• **DESCRIPTION OF THE TASK**: Taking the entries below, transcribe only the lines starting with the one with "Phe57→Ala with target" and going on through the one with "Problem: Asn100 in", exactly as written, without the pictures.
------------
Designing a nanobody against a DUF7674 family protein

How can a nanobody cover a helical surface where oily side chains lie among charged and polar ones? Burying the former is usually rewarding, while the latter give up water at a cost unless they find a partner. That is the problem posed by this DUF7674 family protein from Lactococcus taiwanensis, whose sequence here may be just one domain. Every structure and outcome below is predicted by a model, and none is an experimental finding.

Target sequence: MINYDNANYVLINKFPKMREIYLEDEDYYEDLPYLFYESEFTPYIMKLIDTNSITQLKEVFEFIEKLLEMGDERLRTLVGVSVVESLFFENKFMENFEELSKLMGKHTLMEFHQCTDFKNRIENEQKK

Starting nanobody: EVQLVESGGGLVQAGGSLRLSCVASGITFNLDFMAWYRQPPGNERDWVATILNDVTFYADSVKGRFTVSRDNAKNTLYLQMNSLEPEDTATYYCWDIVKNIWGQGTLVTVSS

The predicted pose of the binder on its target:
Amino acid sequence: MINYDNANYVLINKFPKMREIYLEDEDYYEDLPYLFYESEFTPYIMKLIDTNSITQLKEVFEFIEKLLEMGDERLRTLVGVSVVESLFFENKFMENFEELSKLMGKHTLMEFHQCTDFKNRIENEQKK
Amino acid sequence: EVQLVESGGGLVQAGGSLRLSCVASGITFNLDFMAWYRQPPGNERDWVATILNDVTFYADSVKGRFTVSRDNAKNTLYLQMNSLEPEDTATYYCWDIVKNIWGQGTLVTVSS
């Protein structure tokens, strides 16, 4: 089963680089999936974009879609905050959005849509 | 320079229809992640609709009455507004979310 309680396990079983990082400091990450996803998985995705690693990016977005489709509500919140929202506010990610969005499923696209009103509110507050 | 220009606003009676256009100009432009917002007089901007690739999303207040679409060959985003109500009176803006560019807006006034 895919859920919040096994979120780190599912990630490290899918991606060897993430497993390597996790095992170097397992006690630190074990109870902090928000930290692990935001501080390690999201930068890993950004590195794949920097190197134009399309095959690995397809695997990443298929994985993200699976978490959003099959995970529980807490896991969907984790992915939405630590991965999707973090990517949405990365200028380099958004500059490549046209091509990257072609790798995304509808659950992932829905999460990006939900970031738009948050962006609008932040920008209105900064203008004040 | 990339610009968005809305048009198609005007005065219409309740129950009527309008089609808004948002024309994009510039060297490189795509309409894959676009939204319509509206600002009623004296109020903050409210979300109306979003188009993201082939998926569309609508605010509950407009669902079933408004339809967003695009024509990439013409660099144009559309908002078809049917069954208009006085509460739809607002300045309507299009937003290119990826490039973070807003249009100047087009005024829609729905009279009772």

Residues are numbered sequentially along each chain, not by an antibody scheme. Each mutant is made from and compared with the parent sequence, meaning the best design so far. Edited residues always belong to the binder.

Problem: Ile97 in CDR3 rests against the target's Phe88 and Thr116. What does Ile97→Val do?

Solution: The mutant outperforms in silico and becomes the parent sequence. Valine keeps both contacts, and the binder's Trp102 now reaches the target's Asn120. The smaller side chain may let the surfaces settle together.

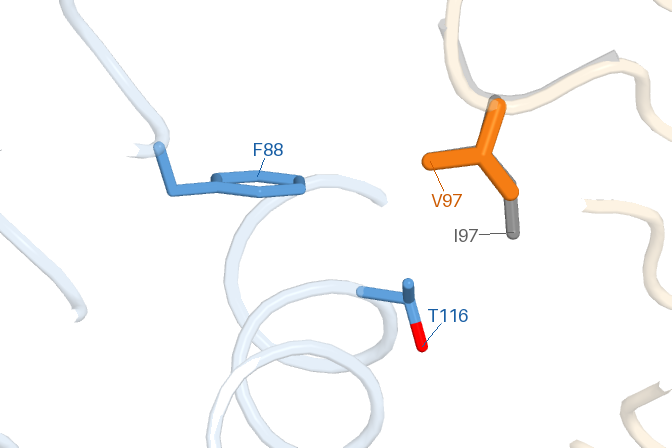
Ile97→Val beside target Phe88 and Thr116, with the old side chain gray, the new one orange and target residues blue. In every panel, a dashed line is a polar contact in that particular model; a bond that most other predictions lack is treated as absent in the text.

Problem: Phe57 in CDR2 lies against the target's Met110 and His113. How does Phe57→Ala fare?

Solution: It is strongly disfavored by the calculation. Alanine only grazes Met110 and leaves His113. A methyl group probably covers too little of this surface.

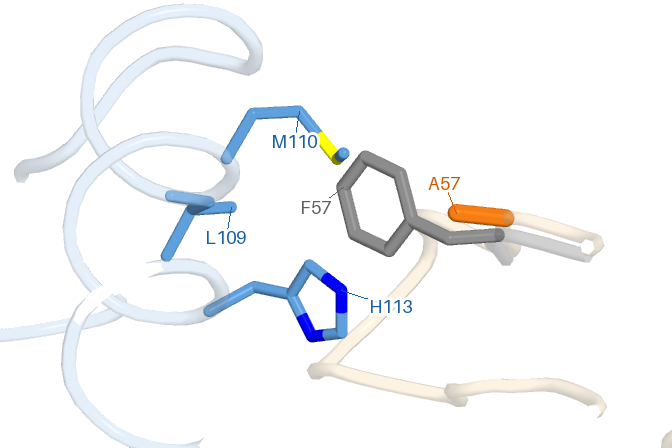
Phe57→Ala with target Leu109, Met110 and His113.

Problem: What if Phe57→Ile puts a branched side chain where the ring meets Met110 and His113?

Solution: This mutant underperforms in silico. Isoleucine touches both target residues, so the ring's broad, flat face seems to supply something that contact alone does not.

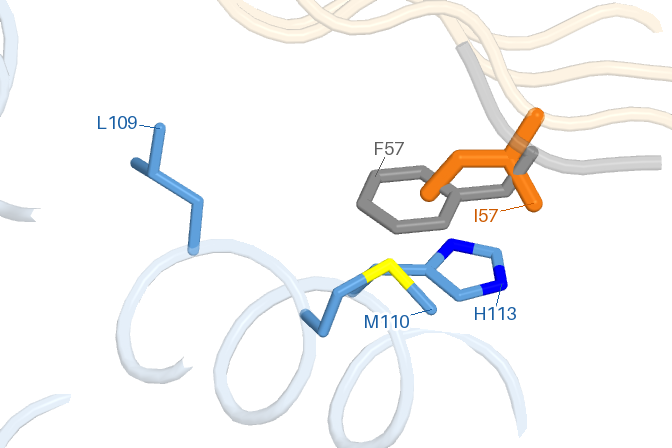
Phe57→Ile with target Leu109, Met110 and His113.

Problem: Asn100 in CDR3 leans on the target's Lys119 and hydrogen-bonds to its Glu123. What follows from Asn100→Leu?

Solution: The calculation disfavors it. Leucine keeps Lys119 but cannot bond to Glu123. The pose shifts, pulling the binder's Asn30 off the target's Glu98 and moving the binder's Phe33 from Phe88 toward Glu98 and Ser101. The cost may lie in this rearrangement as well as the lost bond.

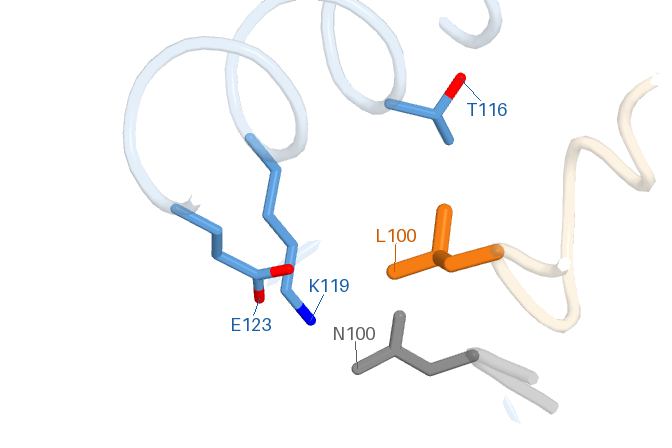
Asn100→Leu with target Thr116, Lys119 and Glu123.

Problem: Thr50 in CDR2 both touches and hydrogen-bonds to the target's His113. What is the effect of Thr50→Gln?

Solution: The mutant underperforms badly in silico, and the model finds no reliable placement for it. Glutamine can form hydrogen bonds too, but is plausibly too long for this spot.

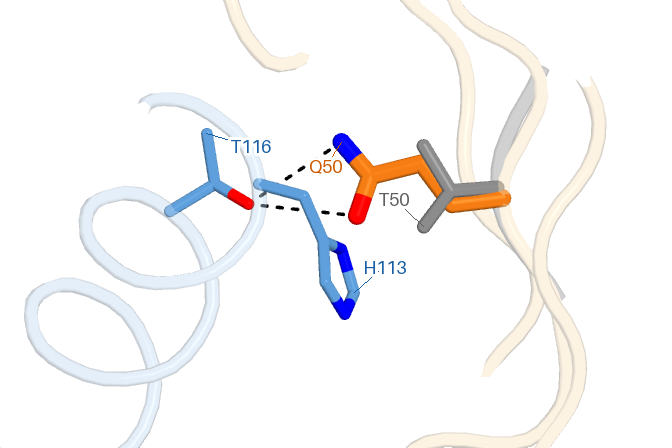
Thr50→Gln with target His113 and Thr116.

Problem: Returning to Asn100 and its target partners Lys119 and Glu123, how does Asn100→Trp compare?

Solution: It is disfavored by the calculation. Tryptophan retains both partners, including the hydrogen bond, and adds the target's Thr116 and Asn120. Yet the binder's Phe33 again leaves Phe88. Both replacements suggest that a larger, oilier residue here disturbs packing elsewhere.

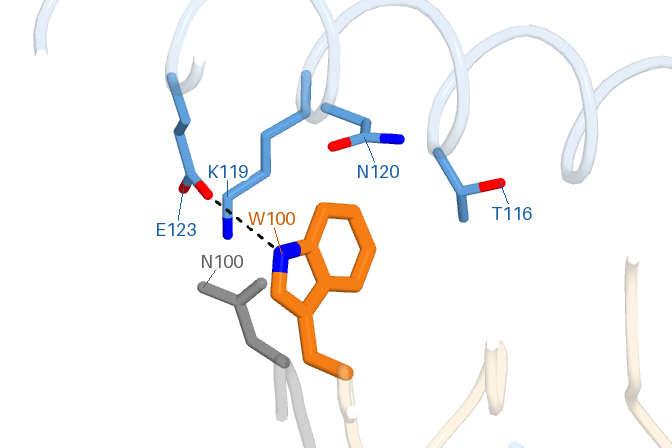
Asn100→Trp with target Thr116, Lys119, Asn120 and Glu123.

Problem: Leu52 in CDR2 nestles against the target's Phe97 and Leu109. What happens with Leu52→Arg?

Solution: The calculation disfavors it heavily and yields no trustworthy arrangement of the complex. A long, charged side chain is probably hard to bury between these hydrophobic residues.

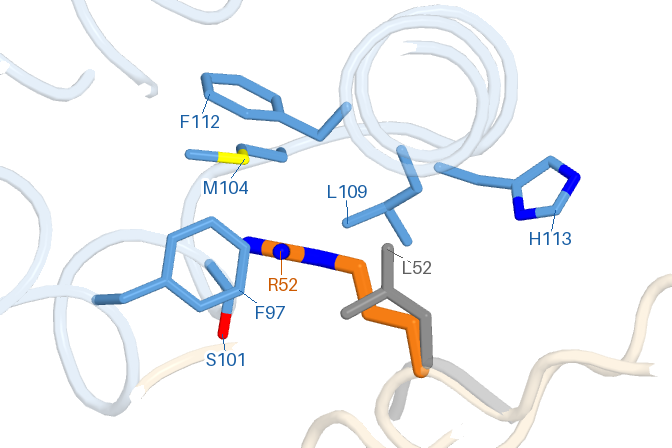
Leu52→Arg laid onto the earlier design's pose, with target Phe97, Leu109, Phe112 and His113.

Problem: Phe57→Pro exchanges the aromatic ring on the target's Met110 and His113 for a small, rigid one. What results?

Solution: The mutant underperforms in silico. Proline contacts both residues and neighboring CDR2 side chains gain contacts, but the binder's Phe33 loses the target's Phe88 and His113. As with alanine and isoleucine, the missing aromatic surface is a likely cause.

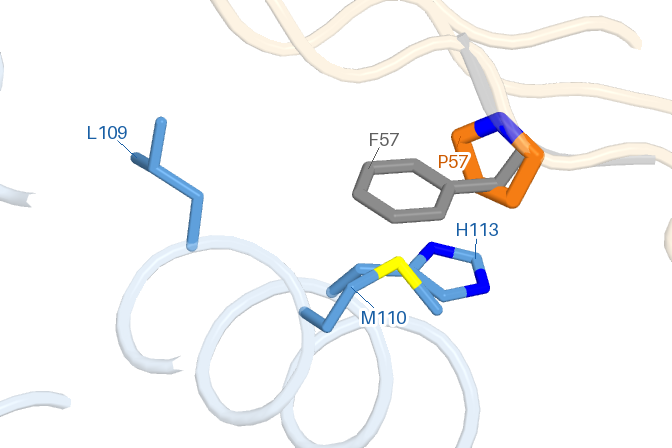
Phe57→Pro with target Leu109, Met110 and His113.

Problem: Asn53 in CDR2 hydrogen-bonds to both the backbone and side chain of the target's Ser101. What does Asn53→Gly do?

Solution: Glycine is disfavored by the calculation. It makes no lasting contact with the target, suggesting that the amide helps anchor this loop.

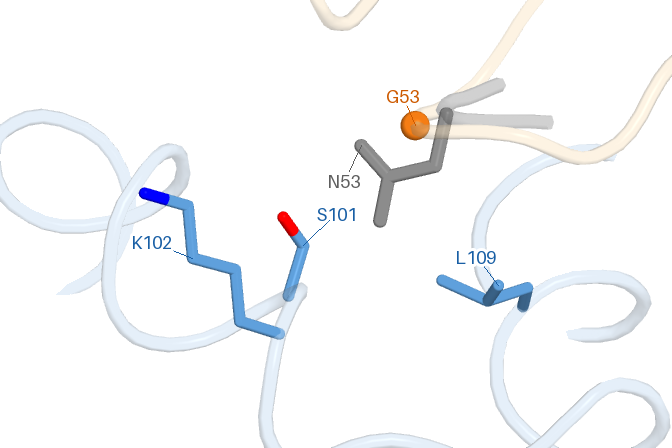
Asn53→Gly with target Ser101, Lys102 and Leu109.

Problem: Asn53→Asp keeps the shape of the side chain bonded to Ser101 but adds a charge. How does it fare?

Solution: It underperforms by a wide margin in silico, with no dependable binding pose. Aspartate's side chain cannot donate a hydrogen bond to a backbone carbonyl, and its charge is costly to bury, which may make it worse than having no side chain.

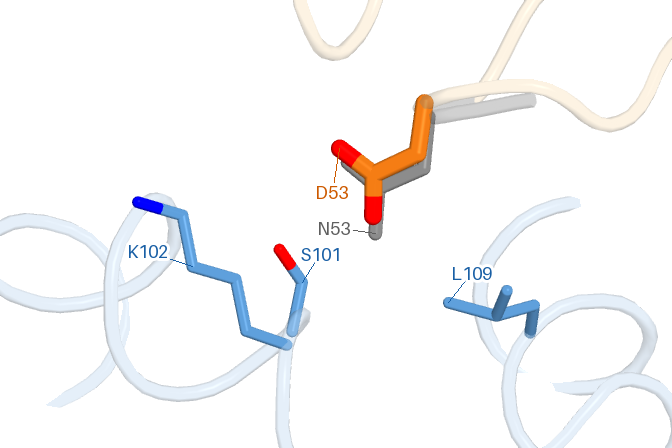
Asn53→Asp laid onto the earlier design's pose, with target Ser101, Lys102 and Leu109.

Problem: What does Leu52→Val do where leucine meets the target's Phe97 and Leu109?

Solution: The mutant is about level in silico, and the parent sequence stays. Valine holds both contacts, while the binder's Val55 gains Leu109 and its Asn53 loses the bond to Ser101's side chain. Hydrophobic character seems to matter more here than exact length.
------------
• **EXPECTED ANSWER**:
Phe57→Ala with target Leu109, Met110 and His113.

Problem: What if Phe57→Ile puts a branched side chain where the ring meets Met110 and His113?

Solution: This mutant underperforms in silico. Isoleucine touches both target residues, so the ring's broad, flat face seems to supply something that contact alone does not.

Phe57→Ile with target Leu109, Met110 and His113.

Problem: Asn100 in CDR3 leans on the target's Lys119 and hydrogen-bonds to its Glu123. What follows from Asn100→Leu?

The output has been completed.